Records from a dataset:
════════

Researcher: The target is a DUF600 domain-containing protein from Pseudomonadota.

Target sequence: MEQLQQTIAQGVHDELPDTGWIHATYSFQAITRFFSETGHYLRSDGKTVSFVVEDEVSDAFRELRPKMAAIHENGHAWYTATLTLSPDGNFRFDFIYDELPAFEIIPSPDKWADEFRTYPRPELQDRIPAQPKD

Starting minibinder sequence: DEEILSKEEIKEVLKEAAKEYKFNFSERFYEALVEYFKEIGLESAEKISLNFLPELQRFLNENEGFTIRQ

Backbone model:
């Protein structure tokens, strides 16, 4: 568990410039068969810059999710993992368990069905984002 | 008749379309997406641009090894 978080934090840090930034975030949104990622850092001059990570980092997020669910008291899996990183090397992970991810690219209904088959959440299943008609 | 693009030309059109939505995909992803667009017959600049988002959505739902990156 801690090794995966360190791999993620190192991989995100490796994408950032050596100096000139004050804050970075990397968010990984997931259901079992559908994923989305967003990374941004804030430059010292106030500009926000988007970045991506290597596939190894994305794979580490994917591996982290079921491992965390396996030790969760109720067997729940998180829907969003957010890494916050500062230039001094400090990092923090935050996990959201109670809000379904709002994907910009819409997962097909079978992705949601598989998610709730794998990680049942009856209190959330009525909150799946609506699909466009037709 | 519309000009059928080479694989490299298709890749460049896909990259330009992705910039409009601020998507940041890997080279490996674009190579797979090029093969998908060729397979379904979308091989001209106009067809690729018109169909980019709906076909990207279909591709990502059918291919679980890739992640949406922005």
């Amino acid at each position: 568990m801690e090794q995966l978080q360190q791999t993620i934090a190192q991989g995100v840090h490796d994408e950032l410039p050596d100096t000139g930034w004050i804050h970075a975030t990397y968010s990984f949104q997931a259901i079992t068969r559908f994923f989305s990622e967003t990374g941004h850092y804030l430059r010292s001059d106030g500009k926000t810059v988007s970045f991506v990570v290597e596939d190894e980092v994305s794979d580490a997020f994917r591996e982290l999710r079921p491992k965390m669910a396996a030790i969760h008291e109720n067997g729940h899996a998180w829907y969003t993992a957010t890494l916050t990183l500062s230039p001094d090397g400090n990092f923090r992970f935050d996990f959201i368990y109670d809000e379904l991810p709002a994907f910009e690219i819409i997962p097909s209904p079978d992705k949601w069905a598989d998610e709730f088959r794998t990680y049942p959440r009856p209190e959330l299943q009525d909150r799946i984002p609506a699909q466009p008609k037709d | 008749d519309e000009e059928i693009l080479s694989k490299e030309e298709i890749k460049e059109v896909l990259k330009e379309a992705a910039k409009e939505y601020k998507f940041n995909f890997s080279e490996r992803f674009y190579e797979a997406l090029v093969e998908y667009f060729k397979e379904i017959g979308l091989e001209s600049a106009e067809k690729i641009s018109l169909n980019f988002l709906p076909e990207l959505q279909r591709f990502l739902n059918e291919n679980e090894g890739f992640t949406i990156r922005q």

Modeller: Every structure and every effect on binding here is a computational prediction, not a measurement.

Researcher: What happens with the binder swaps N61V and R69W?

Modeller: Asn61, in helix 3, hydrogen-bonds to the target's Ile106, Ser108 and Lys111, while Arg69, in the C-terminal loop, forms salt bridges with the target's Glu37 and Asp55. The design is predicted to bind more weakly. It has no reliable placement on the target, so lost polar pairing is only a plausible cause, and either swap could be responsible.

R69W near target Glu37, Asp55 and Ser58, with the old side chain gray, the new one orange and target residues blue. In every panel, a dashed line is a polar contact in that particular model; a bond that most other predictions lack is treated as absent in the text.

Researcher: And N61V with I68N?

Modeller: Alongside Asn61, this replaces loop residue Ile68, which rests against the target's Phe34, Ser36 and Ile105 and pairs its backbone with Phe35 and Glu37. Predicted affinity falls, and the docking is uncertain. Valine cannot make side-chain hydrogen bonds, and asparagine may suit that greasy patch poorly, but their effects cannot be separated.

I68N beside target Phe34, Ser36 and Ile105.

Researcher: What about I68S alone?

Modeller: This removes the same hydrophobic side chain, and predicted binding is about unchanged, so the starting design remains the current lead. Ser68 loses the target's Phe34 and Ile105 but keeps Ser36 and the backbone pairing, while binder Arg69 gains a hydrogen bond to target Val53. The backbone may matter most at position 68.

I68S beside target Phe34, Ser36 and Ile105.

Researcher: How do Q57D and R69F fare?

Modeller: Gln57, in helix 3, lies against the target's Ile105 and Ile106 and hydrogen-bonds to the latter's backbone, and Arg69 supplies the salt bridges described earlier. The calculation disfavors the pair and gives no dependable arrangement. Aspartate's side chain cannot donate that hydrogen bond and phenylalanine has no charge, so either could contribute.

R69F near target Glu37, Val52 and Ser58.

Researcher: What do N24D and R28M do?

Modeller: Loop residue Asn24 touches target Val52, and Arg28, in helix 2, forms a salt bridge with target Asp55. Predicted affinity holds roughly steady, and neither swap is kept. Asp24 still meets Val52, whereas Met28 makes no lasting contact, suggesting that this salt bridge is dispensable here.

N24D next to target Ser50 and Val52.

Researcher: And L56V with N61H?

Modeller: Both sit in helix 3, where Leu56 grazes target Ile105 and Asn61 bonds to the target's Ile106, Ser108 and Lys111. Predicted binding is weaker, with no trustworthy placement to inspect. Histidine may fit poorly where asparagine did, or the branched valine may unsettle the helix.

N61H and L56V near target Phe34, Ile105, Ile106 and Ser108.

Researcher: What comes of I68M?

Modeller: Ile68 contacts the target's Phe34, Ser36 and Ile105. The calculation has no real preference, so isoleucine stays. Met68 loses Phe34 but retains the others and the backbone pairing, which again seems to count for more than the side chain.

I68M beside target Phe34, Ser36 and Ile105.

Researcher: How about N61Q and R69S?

════════

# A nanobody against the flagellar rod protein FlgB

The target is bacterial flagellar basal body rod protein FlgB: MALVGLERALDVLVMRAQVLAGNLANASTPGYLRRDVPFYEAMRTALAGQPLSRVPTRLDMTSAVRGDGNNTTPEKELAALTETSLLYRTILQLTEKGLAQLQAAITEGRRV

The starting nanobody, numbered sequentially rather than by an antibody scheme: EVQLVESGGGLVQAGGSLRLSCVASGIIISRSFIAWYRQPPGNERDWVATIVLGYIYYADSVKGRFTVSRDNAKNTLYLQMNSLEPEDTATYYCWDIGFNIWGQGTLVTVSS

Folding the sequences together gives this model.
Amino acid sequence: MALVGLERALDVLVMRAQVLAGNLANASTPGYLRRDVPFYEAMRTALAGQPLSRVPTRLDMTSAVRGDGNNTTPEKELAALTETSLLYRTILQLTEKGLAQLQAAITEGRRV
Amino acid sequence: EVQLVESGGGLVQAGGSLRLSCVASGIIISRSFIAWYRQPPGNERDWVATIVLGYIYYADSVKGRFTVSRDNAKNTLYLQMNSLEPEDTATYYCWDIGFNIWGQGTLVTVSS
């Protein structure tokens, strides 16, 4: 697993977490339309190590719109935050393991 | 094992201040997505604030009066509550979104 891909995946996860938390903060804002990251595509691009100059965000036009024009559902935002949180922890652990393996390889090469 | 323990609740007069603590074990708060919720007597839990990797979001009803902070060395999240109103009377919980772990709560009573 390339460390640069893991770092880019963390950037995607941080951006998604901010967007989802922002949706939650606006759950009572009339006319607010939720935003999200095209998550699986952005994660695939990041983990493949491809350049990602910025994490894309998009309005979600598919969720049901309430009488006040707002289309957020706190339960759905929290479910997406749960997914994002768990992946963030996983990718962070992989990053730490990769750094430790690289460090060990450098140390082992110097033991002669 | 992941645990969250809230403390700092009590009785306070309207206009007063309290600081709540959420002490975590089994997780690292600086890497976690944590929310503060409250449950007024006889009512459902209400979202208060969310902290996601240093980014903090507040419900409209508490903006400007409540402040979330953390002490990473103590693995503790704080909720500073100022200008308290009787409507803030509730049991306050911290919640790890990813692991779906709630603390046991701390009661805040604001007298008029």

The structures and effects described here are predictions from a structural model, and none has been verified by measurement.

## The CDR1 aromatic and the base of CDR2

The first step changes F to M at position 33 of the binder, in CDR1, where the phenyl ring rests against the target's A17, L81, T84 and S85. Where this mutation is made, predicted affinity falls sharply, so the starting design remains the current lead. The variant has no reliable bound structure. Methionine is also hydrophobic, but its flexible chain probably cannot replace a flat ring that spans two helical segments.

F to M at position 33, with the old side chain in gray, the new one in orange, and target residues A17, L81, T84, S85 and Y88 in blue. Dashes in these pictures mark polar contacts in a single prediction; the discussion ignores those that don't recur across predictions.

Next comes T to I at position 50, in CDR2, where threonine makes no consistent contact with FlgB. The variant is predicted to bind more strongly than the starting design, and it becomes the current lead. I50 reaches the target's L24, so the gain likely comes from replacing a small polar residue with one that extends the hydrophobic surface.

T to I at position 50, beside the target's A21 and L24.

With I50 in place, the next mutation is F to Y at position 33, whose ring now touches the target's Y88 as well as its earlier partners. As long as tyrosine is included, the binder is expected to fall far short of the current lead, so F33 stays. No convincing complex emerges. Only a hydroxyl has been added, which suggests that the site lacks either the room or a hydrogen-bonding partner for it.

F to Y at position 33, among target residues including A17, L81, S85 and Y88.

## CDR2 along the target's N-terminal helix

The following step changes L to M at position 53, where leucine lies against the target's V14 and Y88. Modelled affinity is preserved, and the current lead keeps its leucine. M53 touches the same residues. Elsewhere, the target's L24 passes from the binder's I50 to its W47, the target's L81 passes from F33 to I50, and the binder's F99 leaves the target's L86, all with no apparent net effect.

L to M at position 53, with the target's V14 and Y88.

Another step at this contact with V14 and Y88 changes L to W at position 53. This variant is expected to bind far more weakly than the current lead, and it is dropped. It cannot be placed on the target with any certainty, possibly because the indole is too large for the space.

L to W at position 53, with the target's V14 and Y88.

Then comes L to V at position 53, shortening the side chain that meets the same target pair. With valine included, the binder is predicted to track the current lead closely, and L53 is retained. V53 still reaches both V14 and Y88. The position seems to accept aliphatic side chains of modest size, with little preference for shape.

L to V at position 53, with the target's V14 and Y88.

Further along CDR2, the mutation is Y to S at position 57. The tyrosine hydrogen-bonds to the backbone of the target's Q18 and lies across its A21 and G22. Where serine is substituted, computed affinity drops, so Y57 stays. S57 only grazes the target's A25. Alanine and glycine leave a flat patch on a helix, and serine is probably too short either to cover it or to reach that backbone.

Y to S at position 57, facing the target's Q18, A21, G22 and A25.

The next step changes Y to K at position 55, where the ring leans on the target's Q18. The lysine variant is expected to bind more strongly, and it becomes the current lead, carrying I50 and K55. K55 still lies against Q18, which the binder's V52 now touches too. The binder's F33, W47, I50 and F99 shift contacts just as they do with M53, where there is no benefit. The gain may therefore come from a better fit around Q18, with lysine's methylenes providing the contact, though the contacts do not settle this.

════════

ACTIVITY
Scan the records above for the string "nanobody", then report every line that contains it.

RESPONSE AREA
# A nanobody against the flagellar rod protein FlgB
The starting nanobody, numbered sequentially rather than by an antibody scheme: EVQLVESGGGLVQAGGSLRLSCVASGIIISRSFIAWYRQPPGNERDWVATIVLGYIYYADSVKGRFTVSRDNAKNTLYLQMNSLEPEDTATYYCWDIGFNIWGQGTLVTVSS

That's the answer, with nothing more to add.